Tuesday, October 05, 2010

It's The Little Things

Decades ago I sought to compress my general philosophy into three expressions:
  • It's all Good
  • Everything I think, say, and do is Important
  • Treat every thing as if it were self-aware
It made sense to me, but elaborating on the concepts proved to be quite an adventure. Adventure is defined as "an exciting or remarkable experience". Here follows the update on those three points.

 Whether viewed externally as the Big Bang or other description, such as "And God said..." there appears to be some measure of acceptance that All That Is sprang from a common point/source of energy. I call it Consciousness. A lot of folks aren't ready for that leap, however.

 Whatever exists now is connected to that first cause (conscious or not.) Therefore, in a fit of poetry (see A Gnome, A Candle, And Me) came the following:

IT is all connected
It IS all connected
It is ALL connected
It is all CONNECTED

 That's got to be Good.

 Yet why on Earth would I conclude that everything I thought, said, or did was important? What's the alternative, based on the first premise? We, you, and I are a part of Creation. We exist and we are aware of that. Consciousness. Debates can discuss the "I think, therefore I am" versus "I am, therefore I think" conundrum.

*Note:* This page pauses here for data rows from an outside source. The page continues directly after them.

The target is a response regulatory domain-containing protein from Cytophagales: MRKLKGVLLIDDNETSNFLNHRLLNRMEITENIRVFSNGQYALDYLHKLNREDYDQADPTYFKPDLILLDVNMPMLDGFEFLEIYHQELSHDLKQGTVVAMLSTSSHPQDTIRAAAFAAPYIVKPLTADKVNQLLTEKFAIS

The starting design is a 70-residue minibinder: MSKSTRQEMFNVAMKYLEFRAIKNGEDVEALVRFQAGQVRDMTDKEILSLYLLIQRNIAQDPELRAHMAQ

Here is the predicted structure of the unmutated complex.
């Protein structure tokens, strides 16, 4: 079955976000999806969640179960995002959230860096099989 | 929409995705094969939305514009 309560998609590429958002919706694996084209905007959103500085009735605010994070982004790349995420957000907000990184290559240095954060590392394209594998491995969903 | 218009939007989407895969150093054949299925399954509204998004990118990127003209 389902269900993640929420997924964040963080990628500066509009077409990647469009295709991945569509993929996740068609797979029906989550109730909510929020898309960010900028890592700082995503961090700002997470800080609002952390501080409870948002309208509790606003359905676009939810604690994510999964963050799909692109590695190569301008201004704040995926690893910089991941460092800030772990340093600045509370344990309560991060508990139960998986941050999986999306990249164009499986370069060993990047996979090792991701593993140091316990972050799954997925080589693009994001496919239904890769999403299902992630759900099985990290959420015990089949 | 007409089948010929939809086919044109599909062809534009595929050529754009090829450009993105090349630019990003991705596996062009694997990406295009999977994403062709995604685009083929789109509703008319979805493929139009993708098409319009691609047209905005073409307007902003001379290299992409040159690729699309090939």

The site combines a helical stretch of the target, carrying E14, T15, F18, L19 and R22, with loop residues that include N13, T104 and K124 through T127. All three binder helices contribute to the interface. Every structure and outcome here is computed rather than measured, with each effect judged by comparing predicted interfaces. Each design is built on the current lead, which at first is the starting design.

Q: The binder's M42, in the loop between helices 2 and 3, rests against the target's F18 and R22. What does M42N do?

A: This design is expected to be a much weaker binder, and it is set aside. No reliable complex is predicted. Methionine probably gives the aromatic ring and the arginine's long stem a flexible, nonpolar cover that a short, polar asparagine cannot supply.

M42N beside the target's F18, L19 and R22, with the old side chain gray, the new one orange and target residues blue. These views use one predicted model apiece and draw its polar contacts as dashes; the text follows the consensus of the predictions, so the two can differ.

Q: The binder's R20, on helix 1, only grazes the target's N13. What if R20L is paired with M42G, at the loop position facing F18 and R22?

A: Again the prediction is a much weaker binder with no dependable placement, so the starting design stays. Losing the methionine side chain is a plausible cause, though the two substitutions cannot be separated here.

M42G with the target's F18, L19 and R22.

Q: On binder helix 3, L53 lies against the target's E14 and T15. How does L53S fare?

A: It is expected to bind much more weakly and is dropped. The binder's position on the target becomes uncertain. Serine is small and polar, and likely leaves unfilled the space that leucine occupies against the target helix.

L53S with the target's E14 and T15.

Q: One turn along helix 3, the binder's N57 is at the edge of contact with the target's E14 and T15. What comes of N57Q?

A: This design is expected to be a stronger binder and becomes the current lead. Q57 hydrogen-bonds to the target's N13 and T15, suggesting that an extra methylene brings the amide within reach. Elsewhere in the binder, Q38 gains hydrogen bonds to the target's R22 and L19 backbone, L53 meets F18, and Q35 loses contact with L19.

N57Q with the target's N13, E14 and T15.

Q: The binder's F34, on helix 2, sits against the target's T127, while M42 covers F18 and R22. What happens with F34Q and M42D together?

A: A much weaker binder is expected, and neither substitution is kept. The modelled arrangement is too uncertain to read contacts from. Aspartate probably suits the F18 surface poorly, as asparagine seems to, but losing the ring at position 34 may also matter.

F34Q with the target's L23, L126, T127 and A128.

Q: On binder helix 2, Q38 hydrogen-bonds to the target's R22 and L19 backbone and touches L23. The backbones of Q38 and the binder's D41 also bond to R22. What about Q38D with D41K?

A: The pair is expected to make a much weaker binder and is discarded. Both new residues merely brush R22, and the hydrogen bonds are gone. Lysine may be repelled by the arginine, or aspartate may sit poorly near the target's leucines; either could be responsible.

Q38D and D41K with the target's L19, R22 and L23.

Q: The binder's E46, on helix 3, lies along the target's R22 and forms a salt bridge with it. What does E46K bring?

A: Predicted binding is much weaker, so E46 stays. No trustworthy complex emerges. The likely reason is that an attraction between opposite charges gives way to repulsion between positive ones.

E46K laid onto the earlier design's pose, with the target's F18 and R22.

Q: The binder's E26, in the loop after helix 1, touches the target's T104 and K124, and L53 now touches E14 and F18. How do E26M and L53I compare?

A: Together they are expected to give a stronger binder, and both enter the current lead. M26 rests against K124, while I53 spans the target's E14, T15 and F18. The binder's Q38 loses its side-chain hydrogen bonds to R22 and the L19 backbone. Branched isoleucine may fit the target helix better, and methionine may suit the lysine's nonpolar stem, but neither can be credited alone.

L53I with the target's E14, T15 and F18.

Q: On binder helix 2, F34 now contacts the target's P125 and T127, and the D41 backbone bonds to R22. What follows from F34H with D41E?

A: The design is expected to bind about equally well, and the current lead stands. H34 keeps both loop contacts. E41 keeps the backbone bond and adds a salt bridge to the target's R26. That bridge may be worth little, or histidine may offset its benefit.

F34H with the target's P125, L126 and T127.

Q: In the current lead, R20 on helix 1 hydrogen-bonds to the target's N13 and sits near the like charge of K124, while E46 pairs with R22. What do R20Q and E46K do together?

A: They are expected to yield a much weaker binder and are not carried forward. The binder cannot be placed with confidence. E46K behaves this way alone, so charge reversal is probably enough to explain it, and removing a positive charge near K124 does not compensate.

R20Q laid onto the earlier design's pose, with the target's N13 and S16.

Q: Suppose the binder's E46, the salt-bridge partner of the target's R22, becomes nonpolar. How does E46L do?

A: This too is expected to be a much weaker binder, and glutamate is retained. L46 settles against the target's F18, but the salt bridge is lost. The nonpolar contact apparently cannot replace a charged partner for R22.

 Perhaps you've had a moment where someone, perhaps a stranger, smiled at you. Maybe they wavedYou know how you felt. And, I suspect, you've also smiled, waved, or thoughtfully appreciated someone. They felt your gesture as surely as you felt theirs. I'd call that Good - an extension of the source Good. In essence, we're all a part of this creative Universe, and by doing our "little things" in every moment we add to that "tide that lifts all boats." Even those boats that don't know they're in the water.

 Treating every thing as if it is self-aware comes easily. Got a name for your car? Love your pet? Chat now and then with your plants? Enjoy a sun rise, sun set, moon, clear sky, etc.? There is a long list of things we appreciate.

 If IT is all connected, then appreciation for every thing makes for a more joy-filled moment. And, like you and me, you feel good when you appreciate something. Appreciation may prove to be the closest thing we have to the elusive concept of Love. In the "all is connected" scheme, appreciation/love may be the creative experience we have with gravity, whatever that universal force may be. Newton described it, Einstein wanted to explain it, but to date gravity remains perplexing.

 The Universe is expanding, confounding many. Gravity should have reached its limit from the Big Bang and begun contracting. It would. Unless, of course, a multitude of little things energize it into another direction.

 What an adventure! So, why not smile, wave, wink, and delight in every one and every thing? It certainly couldn't hurt anything. Who knows, such activity may propel our wonderful Creation forward. Now that's Good!